Al llegar a casa uno de esos días de abatimiento, llamo a mi madre, y le cuento mi desconcierto, la sensación de impotencia que siento al ver la fragilidad de la vida. Ella me dice que yo también fui uno de esos bebés, que cómo no acordarse. Sufrieron, pero nunca dudaron en que la vida me empujaría. Cuando cuelgo me quedo bloqueada, vaya sensación. Yo estuve ahí, hace 20 años, al otro lado, en la cuerda floja. Y casualmente ahora soy enfermera y estoy viendo mi imagen reflejada en los bebés, estoy viendo en los padres que pasan las horas allí a mis padres, estoy sintiendo una conexión y una afinidad increíble con todo lo que ocurre allí.

No puedo dejar pasar esto, tengo que escribirlo, tengo que contarlo a alguien. Así que nada más llegar a casa enciendo el ordenador. Las palabras brotan solas, escribo sin saber muy bien el alcance que puede tener y la gente que lo leerá.
El periodo de prácticas pasa volando, y cuando he conseguido asimilar el día a día allí, ya me tengo que ir. Una de las últimas tardes en el hospital, abro el blog en un rato tranquilo de silencio, y descubro varias respuestas, entre ellas las de mi padre y mi hermano. Y me emociono. La enfermera con la que pasaba esa tarde me preguntó qué me pasaba. Le miro, y le señalo el ordenador.
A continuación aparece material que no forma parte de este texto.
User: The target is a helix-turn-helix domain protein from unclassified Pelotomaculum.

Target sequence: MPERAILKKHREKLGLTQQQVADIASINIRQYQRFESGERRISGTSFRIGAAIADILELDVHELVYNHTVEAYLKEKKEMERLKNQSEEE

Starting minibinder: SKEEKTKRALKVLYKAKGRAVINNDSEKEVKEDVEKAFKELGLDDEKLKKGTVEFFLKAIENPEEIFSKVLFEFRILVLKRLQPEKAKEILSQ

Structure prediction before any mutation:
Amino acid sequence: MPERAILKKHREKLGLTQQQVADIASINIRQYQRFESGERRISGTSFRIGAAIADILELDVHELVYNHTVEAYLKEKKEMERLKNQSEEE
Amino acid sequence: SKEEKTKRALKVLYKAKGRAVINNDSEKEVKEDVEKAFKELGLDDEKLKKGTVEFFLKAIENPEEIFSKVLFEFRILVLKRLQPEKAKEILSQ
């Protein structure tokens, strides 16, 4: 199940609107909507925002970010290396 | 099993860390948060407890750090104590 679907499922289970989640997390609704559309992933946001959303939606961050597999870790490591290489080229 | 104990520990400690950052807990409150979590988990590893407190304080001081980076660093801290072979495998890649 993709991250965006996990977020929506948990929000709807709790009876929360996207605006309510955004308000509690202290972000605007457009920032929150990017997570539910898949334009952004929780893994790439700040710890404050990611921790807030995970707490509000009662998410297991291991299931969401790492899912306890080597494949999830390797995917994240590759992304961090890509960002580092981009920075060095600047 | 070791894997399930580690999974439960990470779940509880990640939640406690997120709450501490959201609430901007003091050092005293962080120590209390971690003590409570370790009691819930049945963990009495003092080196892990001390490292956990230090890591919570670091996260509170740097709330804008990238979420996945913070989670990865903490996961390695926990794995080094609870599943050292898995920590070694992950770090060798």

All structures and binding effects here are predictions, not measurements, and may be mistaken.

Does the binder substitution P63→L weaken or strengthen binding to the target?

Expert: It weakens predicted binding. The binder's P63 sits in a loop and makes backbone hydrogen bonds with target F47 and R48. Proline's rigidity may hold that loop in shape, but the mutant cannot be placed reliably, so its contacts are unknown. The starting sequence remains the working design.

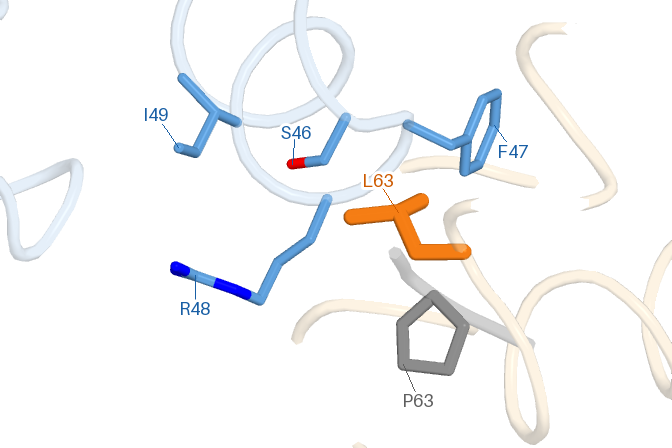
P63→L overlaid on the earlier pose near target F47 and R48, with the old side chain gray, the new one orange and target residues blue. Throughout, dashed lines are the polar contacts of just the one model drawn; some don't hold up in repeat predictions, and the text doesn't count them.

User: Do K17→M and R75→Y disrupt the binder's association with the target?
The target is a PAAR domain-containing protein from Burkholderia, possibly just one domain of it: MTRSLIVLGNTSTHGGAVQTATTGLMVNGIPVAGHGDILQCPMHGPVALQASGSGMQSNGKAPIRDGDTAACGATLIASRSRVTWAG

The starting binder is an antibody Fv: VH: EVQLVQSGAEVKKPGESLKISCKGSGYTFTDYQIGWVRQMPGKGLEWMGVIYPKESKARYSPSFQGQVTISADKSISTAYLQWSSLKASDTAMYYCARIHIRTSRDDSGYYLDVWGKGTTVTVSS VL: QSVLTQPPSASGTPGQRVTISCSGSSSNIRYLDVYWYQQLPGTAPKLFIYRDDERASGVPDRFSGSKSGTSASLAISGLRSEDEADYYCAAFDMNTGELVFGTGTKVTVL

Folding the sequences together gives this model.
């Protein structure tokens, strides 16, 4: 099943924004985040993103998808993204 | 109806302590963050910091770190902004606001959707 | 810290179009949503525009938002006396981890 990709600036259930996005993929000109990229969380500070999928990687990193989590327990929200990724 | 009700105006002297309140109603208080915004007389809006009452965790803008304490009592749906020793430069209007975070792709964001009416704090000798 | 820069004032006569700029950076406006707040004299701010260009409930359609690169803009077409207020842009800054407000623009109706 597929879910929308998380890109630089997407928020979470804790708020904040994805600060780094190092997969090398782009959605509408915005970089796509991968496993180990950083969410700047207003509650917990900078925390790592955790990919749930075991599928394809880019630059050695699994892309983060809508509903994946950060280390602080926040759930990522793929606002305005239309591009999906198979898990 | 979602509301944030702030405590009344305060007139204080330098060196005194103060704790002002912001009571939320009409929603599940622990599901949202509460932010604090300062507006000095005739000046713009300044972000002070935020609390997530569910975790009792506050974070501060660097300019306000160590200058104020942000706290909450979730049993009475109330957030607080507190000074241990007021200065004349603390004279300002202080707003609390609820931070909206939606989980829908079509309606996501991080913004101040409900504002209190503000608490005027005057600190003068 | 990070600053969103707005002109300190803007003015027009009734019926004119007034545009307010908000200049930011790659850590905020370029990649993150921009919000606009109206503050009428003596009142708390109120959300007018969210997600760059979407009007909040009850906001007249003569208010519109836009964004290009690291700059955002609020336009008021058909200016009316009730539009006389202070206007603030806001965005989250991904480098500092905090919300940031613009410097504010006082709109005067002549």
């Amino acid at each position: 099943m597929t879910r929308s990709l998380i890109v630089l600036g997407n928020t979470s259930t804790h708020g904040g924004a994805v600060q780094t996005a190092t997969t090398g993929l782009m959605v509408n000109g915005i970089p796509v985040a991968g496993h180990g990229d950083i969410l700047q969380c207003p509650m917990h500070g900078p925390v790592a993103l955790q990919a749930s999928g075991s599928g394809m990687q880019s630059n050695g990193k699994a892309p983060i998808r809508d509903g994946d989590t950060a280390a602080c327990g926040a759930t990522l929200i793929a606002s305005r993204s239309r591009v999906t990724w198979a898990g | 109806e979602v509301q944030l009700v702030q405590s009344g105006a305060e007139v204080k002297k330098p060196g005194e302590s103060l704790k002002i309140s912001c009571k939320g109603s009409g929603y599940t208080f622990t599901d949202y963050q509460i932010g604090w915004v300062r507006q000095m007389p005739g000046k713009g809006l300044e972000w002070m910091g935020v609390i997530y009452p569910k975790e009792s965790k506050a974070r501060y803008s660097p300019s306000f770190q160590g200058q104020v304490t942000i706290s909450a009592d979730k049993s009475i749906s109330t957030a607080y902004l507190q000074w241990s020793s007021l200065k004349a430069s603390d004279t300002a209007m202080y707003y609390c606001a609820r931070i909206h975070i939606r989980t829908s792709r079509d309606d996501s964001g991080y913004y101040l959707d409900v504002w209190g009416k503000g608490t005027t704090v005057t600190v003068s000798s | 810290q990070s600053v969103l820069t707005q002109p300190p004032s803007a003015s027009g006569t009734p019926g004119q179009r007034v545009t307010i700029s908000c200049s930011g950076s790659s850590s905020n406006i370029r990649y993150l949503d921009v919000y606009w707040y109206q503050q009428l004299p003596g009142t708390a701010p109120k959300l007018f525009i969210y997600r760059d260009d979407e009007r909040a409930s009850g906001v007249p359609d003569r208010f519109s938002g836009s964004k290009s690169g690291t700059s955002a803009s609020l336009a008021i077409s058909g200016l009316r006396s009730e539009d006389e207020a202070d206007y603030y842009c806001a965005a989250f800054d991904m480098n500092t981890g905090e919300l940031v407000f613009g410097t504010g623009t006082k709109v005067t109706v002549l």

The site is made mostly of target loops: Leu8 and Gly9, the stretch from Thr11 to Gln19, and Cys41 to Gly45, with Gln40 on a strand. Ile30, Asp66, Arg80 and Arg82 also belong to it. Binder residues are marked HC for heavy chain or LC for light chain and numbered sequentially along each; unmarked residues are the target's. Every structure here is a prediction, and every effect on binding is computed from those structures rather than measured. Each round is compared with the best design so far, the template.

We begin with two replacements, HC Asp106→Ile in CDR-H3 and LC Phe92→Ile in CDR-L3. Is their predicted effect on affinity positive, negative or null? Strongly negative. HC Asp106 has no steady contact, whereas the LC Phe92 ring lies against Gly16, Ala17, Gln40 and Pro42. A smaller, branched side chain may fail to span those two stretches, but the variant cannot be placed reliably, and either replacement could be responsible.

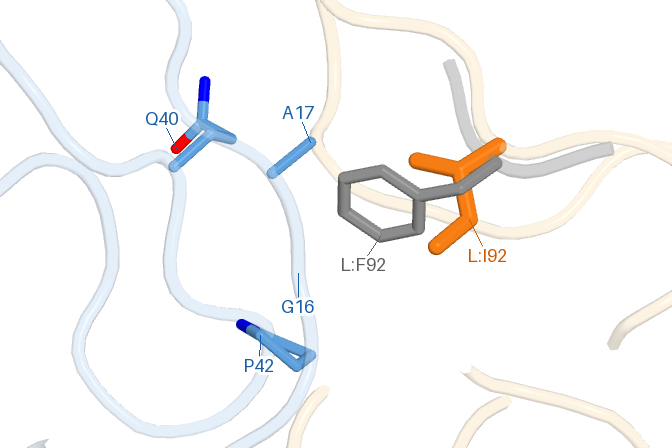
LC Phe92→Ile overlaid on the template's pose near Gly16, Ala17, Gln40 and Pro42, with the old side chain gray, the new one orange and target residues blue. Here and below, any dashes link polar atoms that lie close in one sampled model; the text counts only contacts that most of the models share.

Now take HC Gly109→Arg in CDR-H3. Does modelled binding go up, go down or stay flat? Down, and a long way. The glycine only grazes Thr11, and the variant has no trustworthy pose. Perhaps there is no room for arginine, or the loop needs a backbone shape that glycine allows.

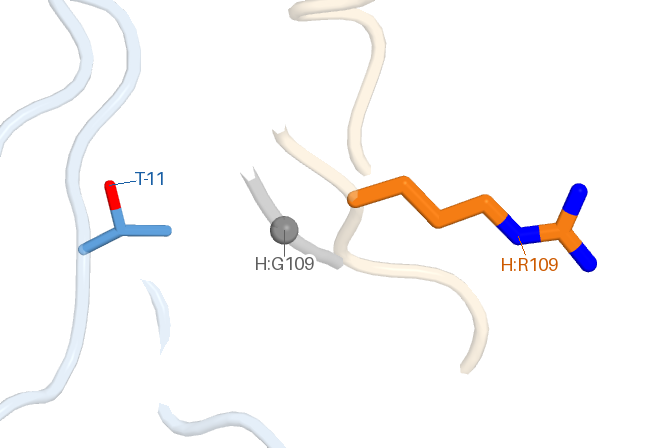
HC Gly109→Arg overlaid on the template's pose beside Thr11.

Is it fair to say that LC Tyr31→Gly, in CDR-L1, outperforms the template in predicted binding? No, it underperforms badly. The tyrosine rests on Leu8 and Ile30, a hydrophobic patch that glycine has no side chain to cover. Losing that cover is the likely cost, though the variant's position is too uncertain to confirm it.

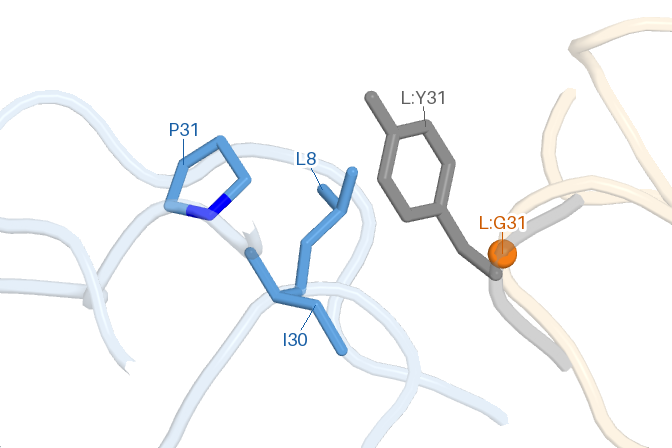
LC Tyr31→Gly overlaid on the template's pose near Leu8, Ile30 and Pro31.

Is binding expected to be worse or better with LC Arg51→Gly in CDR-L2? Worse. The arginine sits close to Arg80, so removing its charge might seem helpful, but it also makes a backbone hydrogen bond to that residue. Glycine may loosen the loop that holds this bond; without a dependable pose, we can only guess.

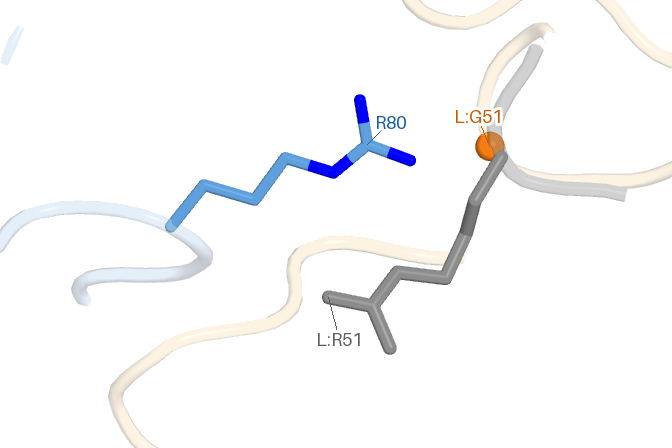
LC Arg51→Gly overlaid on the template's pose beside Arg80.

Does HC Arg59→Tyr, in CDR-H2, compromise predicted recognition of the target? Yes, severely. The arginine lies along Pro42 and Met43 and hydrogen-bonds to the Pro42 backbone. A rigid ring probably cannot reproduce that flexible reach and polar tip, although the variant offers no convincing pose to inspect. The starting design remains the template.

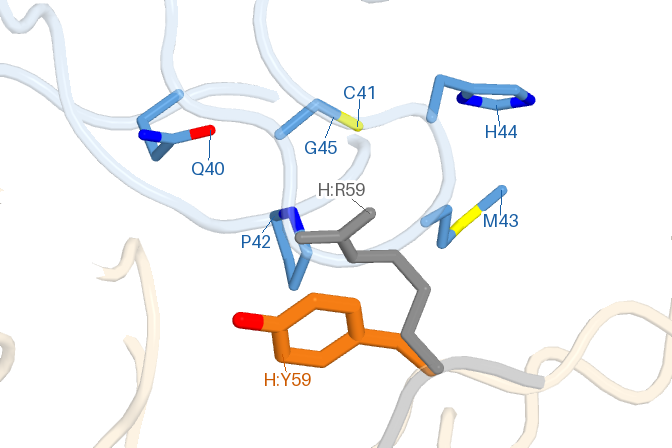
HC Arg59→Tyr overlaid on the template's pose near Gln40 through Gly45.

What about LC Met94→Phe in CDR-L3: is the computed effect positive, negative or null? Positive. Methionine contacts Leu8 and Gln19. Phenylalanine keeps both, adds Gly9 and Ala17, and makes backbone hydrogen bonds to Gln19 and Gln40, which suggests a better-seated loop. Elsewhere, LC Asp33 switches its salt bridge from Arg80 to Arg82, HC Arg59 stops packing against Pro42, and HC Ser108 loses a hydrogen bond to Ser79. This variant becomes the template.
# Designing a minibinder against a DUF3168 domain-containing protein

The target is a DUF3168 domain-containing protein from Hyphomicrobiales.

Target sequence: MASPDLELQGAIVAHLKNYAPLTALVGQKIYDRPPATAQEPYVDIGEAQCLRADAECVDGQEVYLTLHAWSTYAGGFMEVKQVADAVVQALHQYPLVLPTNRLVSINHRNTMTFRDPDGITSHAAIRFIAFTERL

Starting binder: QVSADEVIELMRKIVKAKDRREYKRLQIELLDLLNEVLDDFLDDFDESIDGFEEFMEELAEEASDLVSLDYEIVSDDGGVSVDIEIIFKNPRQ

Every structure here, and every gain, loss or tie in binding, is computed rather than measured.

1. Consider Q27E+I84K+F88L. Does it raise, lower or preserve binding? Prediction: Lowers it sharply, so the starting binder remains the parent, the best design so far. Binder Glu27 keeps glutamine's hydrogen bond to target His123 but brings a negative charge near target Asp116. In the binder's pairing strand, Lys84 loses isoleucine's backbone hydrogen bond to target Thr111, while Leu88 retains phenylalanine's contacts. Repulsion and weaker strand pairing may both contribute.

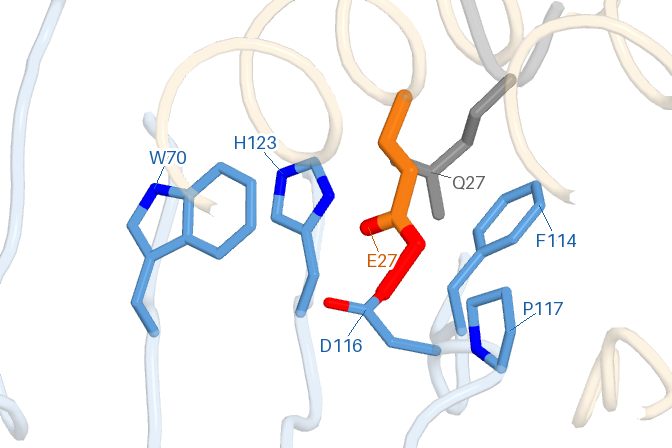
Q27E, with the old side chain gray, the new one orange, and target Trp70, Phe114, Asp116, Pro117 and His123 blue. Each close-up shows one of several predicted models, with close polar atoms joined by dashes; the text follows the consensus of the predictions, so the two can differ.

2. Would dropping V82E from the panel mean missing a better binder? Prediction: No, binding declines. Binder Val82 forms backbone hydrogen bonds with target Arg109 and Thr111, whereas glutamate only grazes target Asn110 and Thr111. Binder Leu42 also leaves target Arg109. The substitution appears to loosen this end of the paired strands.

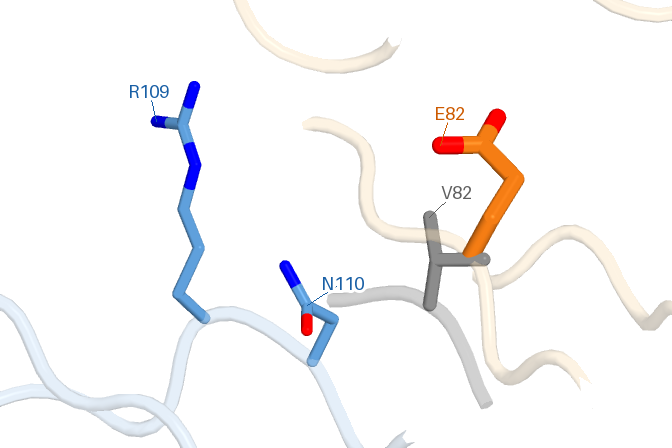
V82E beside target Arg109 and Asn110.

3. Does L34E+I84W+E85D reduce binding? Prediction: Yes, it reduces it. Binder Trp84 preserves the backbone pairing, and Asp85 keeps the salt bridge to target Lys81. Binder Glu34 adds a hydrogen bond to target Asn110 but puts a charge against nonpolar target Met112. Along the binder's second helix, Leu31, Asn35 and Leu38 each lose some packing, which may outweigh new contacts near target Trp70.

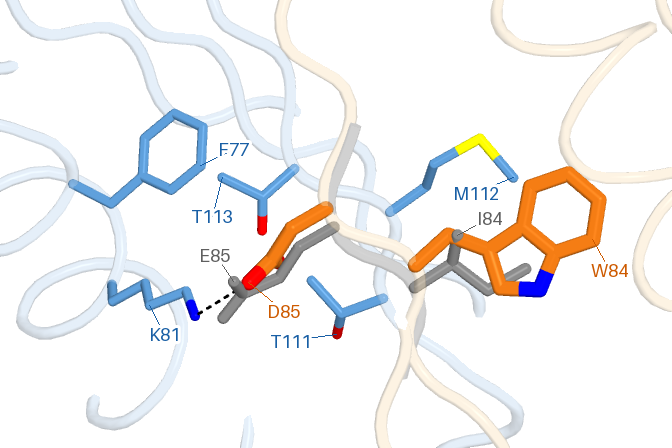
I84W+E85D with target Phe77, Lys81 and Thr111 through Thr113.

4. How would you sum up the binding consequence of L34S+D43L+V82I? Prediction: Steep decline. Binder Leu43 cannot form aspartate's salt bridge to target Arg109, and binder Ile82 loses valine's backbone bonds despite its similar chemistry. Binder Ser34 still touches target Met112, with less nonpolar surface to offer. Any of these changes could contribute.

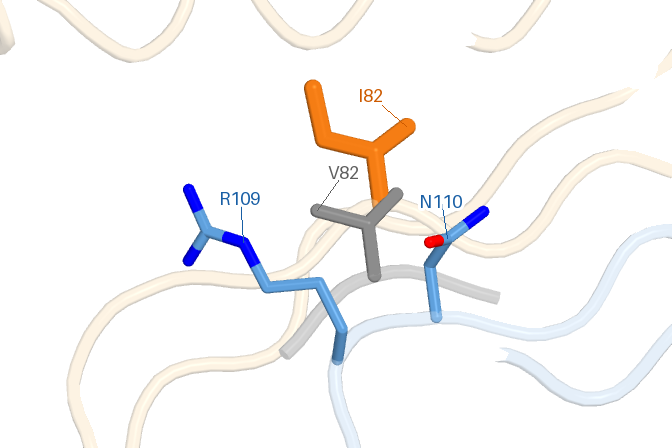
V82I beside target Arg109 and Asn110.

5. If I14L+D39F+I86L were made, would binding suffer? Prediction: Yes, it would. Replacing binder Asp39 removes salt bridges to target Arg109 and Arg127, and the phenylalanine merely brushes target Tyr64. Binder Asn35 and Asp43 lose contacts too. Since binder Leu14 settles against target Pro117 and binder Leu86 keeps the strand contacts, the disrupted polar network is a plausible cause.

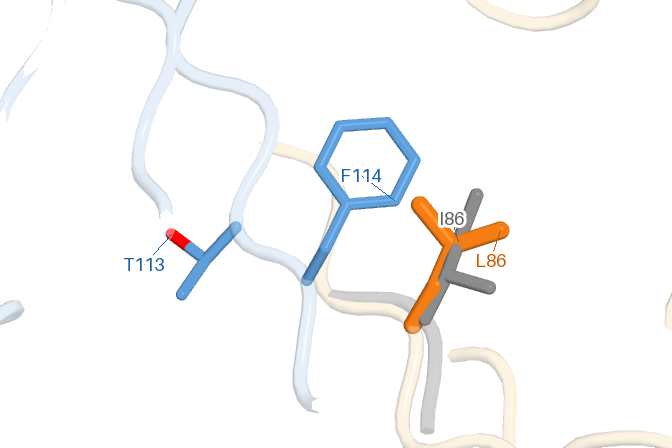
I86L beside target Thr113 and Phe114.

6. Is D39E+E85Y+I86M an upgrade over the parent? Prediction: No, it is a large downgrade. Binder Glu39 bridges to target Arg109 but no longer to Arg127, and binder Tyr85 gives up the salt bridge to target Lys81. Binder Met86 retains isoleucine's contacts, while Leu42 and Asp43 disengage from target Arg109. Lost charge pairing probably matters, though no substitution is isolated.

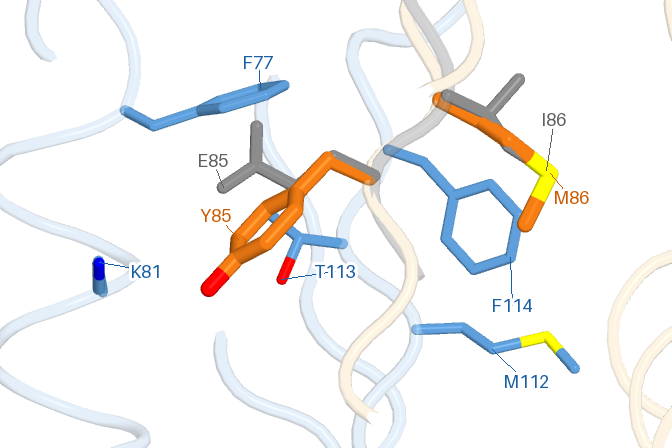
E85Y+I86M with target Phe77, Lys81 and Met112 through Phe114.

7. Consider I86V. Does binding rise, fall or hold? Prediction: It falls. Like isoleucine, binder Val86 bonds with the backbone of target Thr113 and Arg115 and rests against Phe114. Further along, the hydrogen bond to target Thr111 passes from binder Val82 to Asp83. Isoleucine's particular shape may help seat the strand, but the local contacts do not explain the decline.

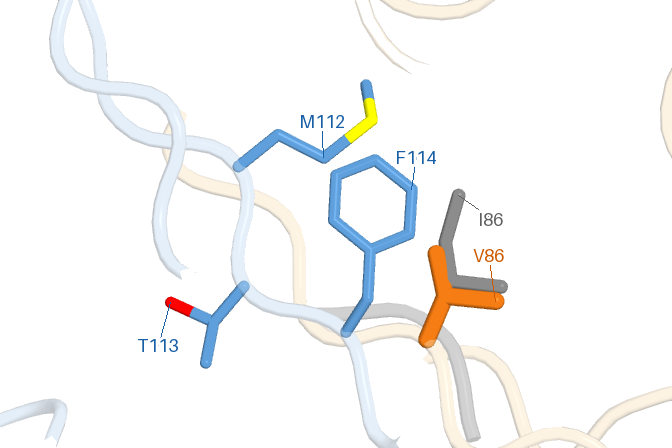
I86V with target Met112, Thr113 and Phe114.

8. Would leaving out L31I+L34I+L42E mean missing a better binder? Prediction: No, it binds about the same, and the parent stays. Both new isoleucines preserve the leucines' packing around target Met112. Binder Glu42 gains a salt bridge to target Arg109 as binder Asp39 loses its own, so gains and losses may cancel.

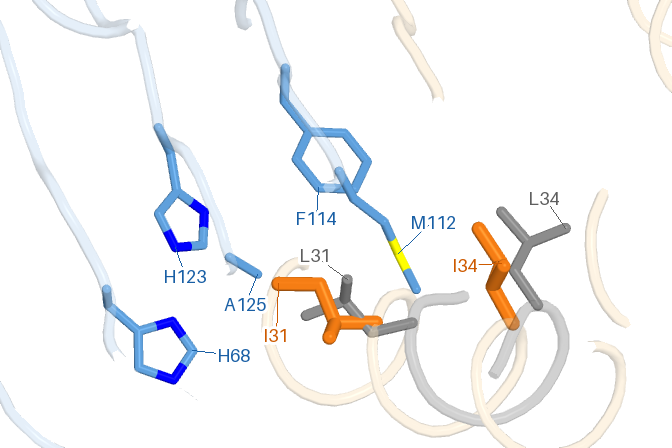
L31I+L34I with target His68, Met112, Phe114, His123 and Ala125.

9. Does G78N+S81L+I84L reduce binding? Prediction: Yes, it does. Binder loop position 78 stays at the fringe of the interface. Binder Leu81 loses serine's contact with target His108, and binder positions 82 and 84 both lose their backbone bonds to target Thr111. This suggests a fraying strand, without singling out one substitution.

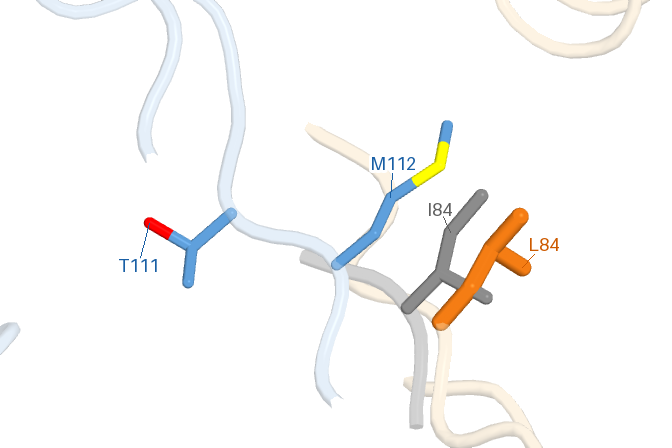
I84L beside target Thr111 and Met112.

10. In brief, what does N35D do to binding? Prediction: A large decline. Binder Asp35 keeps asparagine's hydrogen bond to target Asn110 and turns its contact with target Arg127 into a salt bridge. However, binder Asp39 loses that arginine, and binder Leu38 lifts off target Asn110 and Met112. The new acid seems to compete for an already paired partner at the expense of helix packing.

Lo demás vino solo. El blog lo leyó más gente de la que nunca hubiera pensado, y mi testimonio sirvió para padres de prematuros, como un chorro de esperanza, de vitalidad.
Hago balance de este tiempo, de mi corta vida, 21 años. Y me reafirmo en que hay que luchar por todo, dar vida a raudales, sacar lo que llevamos dentro, que es mucho. Descubro a cada paso la grandeza de lo pequeño. Y sé que dentro de mi profesión puedo dar mucho, y ser instrumento de cuidados y paz.



2 comentarios:

Analía dijo...

ELENA!!!! me emocioné al leerte, me conmovió profundamente escucharte. Gracias por compartir este testimonio, no solo con los que estuvieron ahí (en directo) escuchando, sino con todos nosotros.
Me ha disparado por dentro muchísimas sensaciones y pensamientos. La grandeza de lo pequeño, es algo que nos acompaña a lo largo de toda la vida, pensaba en las miles de veces que nos sentimos tan vulnerables, tan frágiles, tan desarmados...y experimentamos ese "algo más" (Dios) que nos sotiene y nos lleva a un mejor lugar.
Pensaba en la vida que siempre es posibilidad de ESPERANZA, aún en las condiciones más desfavorables; pensaba en tu vida misma que se vuelve un testimonio tan fuerte. Pensaba en la propia, que también en aquellos lugares personales donde he experimentado mayor fragilidad es en donde hoy pareciera que se abre el camino misteriosamente hacia adelante.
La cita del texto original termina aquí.